The Commonwealth of Australia Constitution Act 1900 is UK law and by definition (clause 2 of the Act) the only Monarch that the Constitution (clause 9 of the Act) recognises is the Queen of the United Kingdom. Any law made under the Constitution cannot be given valid Royal Assent by a Governor-General (or Governor) appointed by and representing the de facto “Queen of Australia" period.
Even if it was possible to alter the Cth Constitution so that it recognises the “Queen of Australia”, a referendum under s128 relating to the adoption of such an Office would be necessary. Such a referendum has never been conducted. But as already stated, clause 1 to 8 and the schedule itself, is simply beyond the people’s authority to change.
Attempts to "patch up the Constitutional mess" continued by the concealment of the truth from the people by passing the Australia Acts (Cth & UK) through both the UK Parliament and the Parliament of the Commonwealth of Australia in 1985, to commence in 1986. Both of these Acts are an attempt to infringe the sovereignty of the People of the Commonwealth of Australia, but have no lawful or constitutional validity.

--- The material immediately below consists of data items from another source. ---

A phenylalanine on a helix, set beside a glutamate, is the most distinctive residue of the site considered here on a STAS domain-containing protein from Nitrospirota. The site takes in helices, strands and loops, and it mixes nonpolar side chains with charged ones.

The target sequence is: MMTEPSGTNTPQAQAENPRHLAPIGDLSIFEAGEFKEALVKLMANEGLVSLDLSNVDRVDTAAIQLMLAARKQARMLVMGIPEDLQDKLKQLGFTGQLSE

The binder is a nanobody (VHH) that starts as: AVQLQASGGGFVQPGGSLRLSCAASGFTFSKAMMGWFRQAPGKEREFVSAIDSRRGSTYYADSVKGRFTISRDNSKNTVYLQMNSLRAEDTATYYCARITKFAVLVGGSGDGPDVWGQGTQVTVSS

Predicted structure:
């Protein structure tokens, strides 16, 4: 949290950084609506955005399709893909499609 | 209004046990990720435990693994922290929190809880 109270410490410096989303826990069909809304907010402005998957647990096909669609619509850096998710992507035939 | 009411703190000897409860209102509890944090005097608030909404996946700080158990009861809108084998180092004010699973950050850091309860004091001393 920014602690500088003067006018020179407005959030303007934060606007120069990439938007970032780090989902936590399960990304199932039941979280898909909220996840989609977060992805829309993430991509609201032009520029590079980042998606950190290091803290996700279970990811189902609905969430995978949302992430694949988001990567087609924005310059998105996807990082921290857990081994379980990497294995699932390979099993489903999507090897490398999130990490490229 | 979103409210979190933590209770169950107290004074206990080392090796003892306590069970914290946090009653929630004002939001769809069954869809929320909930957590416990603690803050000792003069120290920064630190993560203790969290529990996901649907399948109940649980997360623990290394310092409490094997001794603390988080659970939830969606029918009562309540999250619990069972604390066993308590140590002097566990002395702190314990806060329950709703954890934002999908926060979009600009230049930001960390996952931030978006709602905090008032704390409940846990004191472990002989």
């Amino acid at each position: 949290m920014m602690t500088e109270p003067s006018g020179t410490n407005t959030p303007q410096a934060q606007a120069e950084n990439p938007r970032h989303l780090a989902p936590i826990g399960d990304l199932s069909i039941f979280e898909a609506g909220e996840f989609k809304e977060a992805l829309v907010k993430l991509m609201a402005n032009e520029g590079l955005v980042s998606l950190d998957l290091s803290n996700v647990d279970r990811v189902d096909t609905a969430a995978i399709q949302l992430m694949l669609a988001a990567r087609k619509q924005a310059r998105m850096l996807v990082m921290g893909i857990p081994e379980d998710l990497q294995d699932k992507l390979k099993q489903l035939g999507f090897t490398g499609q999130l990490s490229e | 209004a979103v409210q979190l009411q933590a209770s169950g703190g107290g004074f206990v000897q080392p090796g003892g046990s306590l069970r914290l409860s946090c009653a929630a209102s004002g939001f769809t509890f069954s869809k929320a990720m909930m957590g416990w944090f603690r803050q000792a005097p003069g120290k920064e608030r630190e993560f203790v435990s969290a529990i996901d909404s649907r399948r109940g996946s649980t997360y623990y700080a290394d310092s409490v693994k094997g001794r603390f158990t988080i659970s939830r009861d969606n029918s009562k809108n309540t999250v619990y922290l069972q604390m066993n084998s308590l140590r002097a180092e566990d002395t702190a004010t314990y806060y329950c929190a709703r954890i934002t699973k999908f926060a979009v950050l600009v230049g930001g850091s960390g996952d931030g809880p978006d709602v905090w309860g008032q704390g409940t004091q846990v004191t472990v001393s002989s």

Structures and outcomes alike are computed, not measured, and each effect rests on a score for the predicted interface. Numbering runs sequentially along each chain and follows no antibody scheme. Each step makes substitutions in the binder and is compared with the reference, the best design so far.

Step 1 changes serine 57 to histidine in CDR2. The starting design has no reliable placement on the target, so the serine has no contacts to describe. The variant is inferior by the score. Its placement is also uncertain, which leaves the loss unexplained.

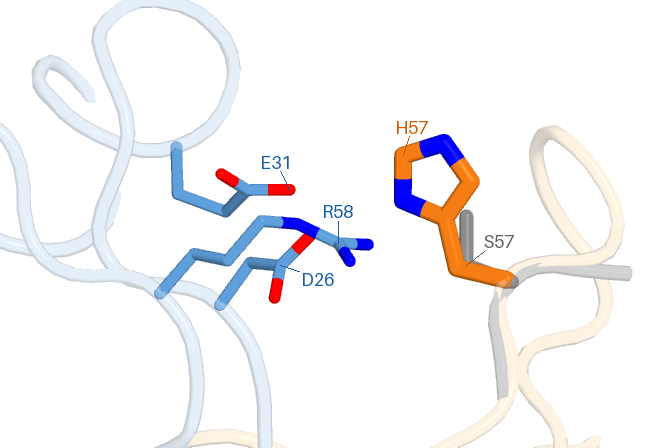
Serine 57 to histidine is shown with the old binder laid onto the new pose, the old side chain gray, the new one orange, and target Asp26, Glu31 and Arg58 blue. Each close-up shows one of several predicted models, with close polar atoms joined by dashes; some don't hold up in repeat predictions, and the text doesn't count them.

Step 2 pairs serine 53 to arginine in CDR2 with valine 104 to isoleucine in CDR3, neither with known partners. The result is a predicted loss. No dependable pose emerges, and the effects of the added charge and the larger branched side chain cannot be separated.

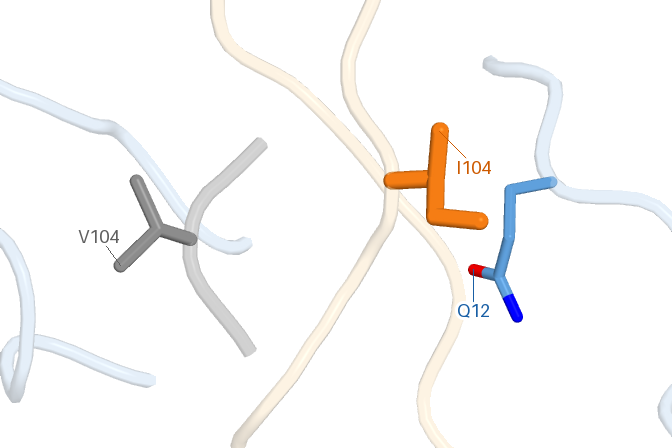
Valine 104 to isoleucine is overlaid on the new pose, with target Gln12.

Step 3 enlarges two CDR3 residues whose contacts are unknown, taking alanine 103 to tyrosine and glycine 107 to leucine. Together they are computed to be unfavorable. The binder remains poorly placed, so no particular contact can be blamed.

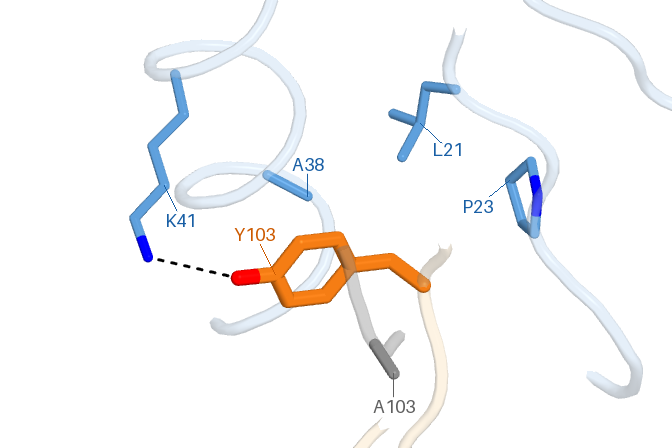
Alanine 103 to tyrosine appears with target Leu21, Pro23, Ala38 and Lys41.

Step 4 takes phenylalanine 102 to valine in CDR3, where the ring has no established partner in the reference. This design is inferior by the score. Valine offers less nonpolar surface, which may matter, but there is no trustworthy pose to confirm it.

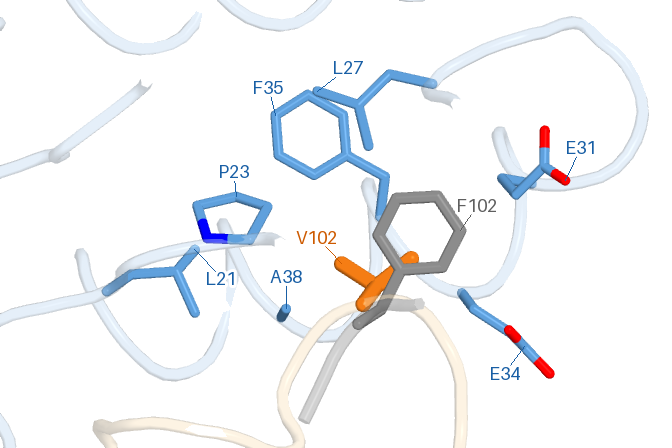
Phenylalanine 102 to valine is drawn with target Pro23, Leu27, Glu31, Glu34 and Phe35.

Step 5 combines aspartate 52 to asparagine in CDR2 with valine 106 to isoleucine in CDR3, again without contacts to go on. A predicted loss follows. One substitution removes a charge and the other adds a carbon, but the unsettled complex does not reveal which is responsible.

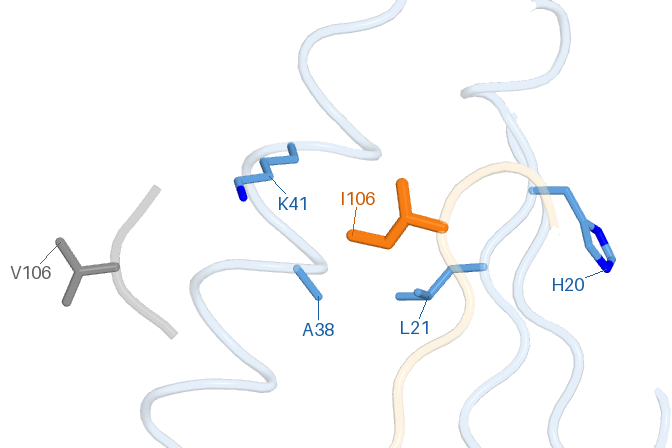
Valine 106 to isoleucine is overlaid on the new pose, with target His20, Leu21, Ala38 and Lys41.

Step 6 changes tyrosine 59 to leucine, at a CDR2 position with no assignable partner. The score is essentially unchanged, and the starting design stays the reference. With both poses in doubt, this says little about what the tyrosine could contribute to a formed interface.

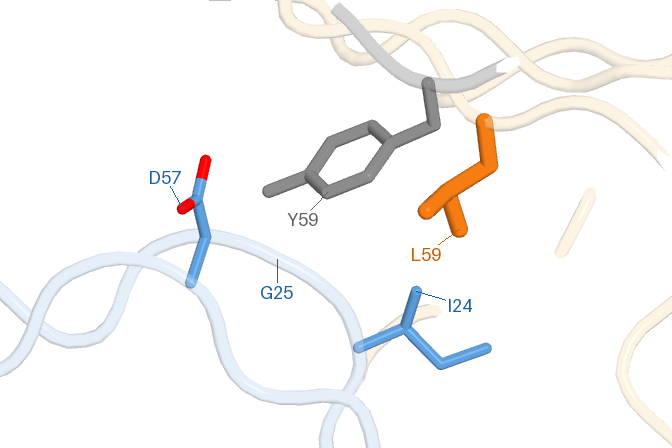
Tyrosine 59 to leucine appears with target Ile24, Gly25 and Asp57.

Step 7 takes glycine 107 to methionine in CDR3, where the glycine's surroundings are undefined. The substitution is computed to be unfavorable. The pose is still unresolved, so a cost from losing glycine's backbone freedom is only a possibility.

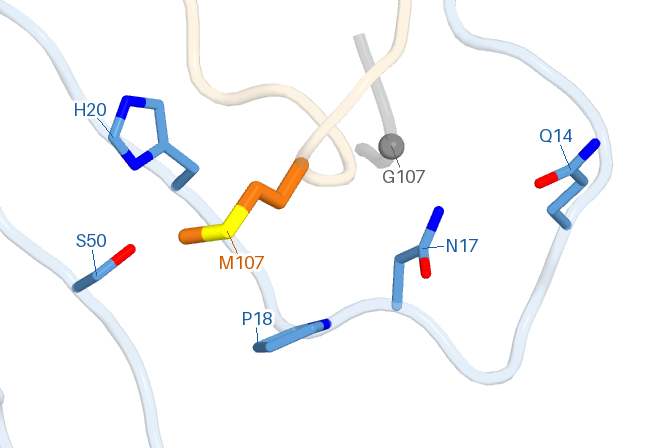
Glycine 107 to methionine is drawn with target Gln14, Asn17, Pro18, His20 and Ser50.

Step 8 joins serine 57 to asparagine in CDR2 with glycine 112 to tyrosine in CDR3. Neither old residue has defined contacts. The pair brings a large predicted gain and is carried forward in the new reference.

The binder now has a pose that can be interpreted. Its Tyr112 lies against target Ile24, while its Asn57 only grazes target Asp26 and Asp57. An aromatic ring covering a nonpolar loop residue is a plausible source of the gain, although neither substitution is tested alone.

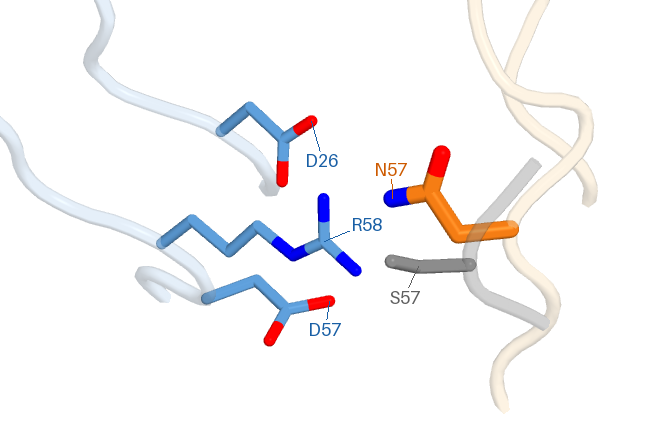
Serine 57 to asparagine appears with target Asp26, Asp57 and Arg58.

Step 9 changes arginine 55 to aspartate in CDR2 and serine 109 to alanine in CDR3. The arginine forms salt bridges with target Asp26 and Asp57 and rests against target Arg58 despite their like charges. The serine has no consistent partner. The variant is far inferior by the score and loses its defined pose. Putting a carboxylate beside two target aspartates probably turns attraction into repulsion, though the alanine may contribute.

Some see the Australia Acts as a replacement constitution. This is simply false. The Australia Acts were a cover up for the mess Gough Whitlam had created in 1973, and the Queen only acknowledged the Australia Acts (UK & Cth) by signing the top of the front page.
What’s been done about the Australia Acts?
At the time of writing this article, former Senator Rodney Culleton’s advisors are in London challenging the Australia Acts validity in the High Court of Justice, where they finally won jurisdiction and successfully filed (CO/588/2020) on the 7th of February 2020.
After three (3) long years of searching tirelessly through UK Parliament Hansards of the debates on the Australia Acts, one of Culleton’s advisor finally got a break. Darren believes he was visited by the now deceased Lord Robert John Maxwell-Hyslop in spirit to give him what he was searching for - Jurisdiction in the UK Courts, and they got it.
As Darren Dickson puts it, “Lord Maxwell-Hyslop knew we were coming.” Hyslop didn't agree in the hansard debates on the Australia Act and is quoted in the UK Parliaments Hansard as saying:
“My appeal is for clear and competent drafting of Bills rather than such incompetence, which is only just legally complete, but is not what it could have been or should have been. That is the point I wish to place on record. If the Bill should be tested, as it could be in the British court, an Australian court or, in cases of conflict of jurisdiction, in any other court in the world, I would prefer to have a simple and what should be dignified measure stating clearly what it does instead of starting with avoidable ambiguities without explanation until clause 16. I think that the protest ought to be made even on this occasion, and I assure my hon. Friend the Under-Secretary of State that I shall continue to make such protests if he employs the same draftsmen."
Culleton and his advisors are currently awaiting a response from the defendants Kim Beazley, Governor for Western Australia, and John Quigley, Attorney-General for Western Australia.